Scan the records that follow, and whenever a line has the word "Round", copy it.

::: RECORDED INFORMATION

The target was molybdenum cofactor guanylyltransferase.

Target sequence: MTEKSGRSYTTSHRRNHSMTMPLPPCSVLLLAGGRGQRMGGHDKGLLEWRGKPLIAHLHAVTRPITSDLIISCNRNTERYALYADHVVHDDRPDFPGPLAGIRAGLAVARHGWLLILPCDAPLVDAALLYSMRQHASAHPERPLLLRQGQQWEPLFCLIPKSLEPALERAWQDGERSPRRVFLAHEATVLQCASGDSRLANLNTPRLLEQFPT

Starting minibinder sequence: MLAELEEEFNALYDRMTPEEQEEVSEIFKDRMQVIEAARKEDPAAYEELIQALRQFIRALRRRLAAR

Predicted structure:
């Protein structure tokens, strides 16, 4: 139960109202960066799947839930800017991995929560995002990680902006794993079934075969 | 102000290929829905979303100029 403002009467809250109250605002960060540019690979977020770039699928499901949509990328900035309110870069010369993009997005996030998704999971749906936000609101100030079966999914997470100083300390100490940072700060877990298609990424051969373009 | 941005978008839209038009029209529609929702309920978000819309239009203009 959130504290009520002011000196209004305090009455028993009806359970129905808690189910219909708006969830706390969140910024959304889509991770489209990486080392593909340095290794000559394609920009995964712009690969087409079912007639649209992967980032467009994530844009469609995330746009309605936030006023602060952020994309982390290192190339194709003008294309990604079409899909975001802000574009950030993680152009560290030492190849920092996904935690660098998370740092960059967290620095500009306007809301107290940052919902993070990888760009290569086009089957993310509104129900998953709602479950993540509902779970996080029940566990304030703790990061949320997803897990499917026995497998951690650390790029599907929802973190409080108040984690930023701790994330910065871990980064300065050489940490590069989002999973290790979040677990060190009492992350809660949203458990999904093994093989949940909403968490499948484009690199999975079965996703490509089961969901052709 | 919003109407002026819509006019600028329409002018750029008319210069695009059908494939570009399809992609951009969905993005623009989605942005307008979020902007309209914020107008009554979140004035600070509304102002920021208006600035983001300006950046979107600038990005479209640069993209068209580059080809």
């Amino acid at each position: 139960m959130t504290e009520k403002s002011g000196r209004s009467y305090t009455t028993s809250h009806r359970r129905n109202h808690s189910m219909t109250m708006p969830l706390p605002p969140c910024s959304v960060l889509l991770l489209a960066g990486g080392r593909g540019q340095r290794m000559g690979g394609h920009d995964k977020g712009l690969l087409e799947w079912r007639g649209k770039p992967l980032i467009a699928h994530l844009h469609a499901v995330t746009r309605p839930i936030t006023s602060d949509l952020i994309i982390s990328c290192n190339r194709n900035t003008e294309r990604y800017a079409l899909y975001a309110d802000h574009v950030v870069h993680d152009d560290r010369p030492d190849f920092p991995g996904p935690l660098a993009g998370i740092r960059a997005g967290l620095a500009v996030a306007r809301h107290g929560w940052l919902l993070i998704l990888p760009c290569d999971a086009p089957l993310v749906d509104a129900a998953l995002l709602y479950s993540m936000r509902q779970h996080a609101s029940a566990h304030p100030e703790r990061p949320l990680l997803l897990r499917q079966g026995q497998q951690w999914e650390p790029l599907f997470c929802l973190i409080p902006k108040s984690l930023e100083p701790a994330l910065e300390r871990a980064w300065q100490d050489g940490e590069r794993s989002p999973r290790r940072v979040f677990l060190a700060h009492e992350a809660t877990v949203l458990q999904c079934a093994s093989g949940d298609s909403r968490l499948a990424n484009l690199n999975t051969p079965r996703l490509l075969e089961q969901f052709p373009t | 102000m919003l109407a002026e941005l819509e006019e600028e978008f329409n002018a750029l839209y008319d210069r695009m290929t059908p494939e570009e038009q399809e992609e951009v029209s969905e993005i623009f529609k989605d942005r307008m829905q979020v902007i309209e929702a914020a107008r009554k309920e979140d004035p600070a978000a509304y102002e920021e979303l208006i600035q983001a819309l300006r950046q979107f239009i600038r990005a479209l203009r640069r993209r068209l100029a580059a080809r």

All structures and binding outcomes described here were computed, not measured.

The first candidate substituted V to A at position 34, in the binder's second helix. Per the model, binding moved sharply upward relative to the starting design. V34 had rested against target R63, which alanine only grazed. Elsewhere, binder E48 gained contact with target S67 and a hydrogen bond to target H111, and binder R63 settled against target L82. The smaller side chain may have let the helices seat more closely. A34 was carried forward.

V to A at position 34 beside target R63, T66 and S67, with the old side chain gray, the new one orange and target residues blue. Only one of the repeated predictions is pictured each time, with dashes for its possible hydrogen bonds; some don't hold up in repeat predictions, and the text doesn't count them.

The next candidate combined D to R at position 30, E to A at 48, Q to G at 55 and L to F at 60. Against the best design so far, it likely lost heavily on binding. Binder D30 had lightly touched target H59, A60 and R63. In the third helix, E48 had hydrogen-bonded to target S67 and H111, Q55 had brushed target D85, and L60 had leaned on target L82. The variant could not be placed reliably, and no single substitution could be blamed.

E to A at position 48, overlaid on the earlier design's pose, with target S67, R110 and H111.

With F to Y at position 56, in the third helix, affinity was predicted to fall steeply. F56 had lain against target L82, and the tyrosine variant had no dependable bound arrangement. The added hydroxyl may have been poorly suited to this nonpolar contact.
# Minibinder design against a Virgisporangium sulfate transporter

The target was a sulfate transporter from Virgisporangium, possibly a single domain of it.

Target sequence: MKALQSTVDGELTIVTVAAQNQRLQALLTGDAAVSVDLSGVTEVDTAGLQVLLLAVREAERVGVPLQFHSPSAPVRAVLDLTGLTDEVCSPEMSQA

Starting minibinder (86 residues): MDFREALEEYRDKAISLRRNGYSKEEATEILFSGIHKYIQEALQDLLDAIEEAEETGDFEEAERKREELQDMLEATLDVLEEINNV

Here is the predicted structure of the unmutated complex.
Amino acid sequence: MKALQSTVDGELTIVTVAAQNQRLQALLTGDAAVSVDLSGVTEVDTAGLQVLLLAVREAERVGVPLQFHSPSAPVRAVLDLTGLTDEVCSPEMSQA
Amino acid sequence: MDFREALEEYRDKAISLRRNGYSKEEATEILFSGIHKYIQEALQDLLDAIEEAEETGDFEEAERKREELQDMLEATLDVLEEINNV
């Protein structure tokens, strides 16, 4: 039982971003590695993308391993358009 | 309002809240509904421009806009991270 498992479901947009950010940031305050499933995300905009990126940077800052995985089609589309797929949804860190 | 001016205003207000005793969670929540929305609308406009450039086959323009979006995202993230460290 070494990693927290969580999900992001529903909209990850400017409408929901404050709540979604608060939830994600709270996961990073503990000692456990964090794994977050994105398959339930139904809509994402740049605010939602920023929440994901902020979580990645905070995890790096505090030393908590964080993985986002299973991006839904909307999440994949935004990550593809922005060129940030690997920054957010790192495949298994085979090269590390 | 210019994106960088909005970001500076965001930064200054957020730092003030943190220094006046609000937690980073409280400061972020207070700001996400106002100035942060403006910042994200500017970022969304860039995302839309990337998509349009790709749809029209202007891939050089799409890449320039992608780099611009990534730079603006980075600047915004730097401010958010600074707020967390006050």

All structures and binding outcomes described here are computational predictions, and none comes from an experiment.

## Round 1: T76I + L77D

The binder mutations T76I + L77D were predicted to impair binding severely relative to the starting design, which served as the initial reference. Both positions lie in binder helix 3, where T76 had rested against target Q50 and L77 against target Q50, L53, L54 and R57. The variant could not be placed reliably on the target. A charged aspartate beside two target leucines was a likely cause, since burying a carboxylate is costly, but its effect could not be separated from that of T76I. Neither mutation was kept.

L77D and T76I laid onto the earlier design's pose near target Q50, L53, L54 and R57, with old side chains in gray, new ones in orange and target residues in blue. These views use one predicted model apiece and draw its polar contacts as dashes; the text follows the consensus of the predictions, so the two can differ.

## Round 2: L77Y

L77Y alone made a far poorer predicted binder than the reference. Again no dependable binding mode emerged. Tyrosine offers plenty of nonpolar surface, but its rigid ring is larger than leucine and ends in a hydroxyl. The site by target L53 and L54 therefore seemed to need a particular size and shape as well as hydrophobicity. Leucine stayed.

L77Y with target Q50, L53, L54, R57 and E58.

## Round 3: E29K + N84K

::::::

__RESPONSE BELOW__:
## Round 1: T76I + L77D
## Round 2: L77Y
## Round 3: E29K + N84K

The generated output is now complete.